即便你待我再好,潜藏在我心底里的那怀幽幽恨意也是消散不得;无论如何,这个因是你亲自埋下的,那所结出的果,不能让我一人独自领受,不能让我一人独自领受……
万般皆放了,云婵早前颇为波动的面靥复又恢复到了以往的明澈,口唇半张、纤纤羽睫微扬起来,恍若一个看到了新生光影的懵懂孩童,黯黯然一声喃喃却谵语般荡涤而出:“该了的债、该还的情,终是通通消散了。不被祝福的事物、并非发自真心的举措,所带来的只有弥深入骨的深刻伤害,根本便是不该存在于世的……”
即便是轻如蚊蝇的徐徐碎语,还是被咫尺间的四爷听到。

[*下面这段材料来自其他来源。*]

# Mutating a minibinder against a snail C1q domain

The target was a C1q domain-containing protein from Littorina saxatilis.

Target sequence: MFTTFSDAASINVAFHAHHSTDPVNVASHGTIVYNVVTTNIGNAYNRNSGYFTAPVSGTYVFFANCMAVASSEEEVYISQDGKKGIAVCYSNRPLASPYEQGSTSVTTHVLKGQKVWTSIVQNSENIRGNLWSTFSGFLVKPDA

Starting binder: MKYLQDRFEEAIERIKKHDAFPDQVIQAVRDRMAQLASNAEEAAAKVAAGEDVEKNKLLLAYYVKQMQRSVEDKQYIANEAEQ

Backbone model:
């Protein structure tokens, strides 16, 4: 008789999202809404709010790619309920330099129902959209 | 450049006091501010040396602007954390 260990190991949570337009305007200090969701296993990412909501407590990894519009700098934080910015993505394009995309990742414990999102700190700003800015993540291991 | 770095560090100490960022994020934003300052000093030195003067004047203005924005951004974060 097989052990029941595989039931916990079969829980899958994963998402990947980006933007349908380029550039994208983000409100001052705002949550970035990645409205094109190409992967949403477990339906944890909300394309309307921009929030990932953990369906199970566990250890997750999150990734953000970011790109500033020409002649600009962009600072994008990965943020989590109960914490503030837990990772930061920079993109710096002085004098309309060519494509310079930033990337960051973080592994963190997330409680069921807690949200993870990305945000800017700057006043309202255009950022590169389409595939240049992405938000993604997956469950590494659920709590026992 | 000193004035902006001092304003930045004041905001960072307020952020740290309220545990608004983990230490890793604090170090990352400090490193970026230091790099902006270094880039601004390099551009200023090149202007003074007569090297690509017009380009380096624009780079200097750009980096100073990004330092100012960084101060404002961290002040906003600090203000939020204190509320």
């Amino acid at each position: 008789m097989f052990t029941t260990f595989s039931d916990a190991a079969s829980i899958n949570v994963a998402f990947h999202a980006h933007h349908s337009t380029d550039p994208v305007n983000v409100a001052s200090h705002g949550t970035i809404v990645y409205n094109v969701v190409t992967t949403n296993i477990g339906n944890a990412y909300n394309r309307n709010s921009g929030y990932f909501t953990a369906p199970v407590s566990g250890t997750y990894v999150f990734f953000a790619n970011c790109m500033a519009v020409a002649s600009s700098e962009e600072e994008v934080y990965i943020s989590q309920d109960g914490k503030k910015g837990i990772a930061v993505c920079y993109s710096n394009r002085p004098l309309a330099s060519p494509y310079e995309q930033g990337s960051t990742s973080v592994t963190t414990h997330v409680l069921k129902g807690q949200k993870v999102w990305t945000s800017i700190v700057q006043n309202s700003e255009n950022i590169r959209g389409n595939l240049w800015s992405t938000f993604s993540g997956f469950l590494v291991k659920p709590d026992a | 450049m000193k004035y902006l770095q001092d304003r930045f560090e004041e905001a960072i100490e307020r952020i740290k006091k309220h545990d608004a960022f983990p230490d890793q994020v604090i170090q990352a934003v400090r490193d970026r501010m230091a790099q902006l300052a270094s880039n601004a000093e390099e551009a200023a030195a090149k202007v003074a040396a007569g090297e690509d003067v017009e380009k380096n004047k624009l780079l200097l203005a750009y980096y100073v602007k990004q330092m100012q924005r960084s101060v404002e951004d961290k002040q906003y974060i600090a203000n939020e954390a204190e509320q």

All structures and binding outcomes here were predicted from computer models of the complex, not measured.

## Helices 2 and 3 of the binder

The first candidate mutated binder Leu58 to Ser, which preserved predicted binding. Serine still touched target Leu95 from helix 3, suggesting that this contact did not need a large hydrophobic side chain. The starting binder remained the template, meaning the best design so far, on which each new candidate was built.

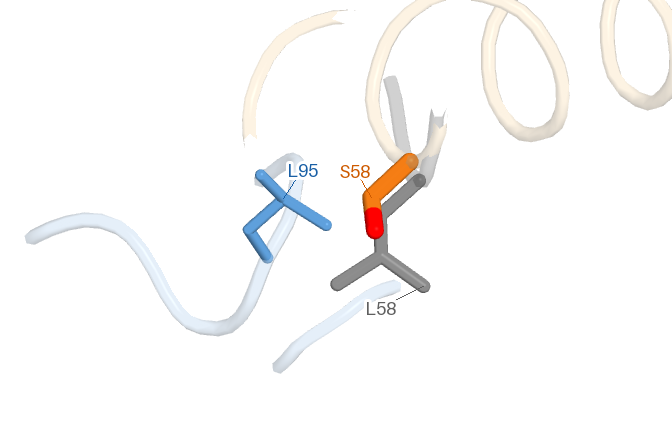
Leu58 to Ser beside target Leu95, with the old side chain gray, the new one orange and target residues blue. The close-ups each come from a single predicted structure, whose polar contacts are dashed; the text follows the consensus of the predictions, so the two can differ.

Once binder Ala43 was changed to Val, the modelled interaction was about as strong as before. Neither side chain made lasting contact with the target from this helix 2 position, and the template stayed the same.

霍然一下,胤禛亦笑开:“你怎么知道,我不是真心的。”极简单轻柔的一句话,却带着藏了半生的深浓情感,在生命行将终止的最后一刻,终是言了出来,没有为这一生一世留下永远也无法弥补的遗憾。
云婵怔。
胤禛忽然犹如一个阅尽浮沉、看尽世事的出尘老者,带着恋恋又苍苍的情态,缓缓将心曲真味一点一点絮絮叨叨的言语详尽。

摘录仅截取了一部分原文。